::: Listed records

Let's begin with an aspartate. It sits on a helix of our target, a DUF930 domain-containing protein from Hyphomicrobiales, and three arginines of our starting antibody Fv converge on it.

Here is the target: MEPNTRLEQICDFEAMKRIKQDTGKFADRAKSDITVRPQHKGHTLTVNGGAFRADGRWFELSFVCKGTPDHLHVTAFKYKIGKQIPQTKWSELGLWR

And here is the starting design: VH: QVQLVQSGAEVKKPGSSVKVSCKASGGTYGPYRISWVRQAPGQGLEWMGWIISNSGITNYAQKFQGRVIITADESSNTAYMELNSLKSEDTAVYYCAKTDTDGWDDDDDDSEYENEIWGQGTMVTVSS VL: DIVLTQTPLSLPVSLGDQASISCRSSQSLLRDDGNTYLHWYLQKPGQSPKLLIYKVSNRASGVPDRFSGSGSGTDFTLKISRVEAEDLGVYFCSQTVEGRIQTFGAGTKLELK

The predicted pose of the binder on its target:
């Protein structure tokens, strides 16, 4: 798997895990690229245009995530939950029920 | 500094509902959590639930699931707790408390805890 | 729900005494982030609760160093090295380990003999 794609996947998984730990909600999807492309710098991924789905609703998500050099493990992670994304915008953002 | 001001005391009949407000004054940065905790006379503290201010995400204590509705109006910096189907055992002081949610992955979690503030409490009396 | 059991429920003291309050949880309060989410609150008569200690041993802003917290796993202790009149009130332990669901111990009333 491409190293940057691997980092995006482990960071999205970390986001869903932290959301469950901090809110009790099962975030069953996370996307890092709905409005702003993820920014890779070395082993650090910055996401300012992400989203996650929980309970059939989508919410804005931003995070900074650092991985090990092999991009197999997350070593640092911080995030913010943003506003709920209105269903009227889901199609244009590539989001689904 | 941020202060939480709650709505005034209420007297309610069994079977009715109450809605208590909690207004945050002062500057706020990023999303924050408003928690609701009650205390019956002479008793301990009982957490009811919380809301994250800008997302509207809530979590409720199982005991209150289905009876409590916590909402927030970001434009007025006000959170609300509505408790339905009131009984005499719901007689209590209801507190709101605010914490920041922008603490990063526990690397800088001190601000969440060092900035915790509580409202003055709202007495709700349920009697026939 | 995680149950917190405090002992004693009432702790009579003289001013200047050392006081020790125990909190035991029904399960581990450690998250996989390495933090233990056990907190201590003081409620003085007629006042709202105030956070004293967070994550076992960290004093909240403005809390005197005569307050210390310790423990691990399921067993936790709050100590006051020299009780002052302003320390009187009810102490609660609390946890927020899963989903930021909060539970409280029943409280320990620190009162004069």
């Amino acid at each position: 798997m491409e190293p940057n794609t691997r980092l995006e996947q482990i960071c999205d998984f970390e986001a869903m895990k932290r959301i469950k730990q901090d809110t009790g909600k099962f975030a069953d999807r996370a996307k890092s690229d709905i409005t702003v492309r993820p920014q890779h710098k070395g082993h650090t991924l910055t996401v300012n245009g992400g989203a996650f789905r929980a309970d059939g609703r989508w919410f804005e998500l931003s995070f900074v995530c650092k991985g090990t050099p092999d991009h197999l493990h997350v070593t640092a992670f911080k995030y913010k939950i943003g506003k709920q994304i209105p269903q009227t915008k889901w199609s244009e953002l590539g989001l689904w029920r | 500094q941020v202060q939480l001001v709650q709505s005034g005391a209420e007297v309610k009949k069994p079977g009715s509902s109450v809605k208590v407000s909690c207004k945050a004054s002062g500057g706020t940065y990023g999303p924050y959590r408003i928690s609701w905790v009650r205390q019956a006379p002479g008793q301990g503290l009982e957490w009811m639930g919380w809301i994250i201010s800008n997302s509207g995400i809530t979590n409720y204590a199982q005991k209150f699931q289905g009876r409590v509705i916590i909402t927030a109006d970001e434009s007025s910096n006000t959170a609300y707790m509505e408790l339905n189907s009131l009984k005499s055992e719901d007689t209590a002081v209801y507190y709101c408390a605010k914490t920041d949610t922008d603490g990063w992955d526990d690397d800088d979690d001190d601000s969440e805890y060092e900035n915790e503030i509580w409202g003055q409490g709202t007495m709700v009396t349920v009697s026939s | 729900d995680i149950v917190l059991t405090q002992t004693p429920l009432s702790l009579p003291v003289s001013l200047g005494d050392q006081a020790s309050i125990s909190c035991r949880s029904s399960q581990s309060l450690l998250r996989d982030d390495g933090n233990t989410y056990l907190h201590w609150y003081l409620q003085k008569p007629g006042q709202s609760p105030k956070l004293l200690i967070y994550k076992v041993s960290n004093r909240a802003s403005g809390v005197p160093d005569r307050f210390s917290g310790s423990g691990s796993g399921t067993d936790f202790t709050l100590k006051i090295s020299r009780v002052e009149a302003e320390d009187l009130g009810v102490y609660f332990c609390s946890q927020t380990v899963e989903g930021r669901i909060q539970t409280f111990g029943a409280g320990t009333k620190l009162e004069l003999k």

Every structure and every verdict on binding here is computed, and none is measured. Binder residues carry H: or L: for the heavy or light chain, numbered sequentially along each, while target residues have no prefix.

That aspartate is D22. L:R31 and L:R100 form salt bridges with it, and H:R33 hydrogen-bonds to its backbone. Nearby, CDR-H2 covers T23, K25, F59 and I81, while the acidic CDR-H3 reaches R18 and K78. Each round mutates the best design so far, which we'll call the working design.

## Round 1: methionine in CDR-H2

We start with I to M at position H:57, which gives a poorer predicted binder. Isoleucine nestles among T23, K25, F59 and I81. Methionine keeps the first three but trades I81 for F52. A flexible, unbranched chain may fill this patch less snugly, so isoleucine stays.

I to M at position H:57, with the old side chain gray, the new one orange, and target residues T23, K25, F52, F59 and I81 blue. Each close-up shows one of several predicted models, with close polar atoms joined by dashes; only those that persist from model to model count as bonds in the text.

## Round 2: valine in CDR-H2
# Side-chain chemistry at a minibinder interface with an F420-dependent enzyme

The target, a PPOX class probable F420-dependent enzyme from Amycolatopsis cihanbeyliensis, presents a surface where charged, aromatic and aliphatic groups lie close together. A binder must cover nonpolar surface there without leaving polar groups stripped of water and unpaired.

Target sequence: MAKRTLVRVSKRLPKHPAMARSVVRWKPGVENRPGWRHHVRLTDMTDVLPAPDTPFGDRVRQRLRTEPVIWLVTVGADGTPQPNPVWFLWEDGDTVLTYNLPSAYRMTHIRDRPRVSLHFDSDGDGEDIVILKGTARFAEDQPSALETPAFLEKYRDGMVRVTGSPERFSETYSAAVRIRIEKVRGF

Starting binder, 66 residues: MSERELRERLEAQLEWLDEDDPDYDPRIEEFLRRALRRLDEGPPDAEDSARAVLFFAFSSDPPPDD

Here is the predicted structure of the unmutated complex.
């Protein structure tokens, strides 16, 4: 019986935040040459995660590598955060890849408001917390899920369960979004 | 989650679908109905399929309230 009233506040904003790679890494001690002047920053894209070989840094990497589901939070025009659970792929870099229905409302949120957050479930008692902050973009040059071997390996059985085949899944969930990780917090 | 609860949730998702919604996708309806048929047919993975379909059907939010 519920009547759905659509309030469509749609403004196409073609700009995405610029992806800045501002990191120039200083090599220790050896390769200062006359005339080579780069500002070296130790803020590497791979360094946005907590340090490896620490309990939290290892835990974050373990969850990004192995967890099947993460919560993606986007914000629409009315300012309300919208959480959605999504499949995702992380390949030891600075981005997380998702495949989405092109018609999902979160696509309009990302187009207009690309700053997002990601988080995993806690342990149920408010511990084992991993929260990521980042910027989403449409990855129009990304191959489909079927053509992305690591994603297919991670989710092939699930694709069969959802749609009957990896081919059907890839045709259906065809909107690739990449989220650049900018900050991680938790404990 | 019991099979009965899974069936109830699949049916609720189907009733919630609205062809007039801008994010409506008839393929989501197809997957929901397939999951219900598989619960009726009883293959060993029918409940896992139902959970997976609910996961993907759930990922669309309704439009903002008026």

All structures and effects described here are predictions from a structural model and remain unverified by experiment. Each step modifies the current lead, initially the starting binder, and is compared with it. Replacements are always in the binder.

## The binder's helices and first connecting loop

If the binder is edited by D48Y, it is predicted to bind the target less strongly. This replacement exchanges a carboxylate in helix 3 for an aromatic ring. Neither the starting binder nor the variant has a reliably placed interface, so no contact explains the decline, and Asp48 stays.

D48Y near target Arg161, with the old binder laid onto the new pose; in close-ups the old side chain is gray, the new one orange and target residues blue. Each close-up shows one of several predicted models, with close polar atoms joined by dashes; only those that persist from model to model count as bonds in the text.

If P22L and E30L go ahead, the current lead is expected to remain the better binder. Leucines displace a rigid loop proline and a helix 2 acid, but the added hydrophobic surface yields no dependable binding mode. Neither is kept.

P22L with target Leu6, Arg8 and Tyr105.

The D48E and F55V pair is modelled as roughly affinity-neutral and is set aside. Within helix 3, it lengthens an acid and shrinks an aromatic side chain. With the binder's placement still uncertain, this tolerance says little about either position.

::::::

Brief
Beginning with the opening line above, retype the records exactly through the line with "The predicted pose", both ends included.

The answer
Let's begin with an aspartate. It sits on a helix of our target, a DUF930 domain-containing protein from Hyphomicrobiales, and three arginines of our starting antibody Fv converge on it.

Here is the target: MEPNTRLEQICDFEAMKRIKQDTGKFADRAKSDITVRPQHKGHTLTVNGGAFRADGRWFELSFVCKGTPDHLHVTAFKYKIGKQIPQTKWSELGLWR

And here is the starting design: VH: QVQLVQSGAEVKKPGSSVKVSCKASGGTYGPYRISWVRQAPGQGLEWMGWIISNSGITNYAQKFQGRVIITADESSNTAYMELNSLKSEDTAVYYCAKTDTDGWDDDDDDSEYENEIWGQGTMVTVSS VL: DIVLTQTPLSLPVSLGDQASISCRSSQSLLRDDGNTYLHWYLQKPGQSPKLLIYKVSNRASGVPDRFSGSGSGTDFTLKISRVEAEDLGVYFCSQTVEGRIQTFGAGTKLELK

The predicted pose of the binder on its target:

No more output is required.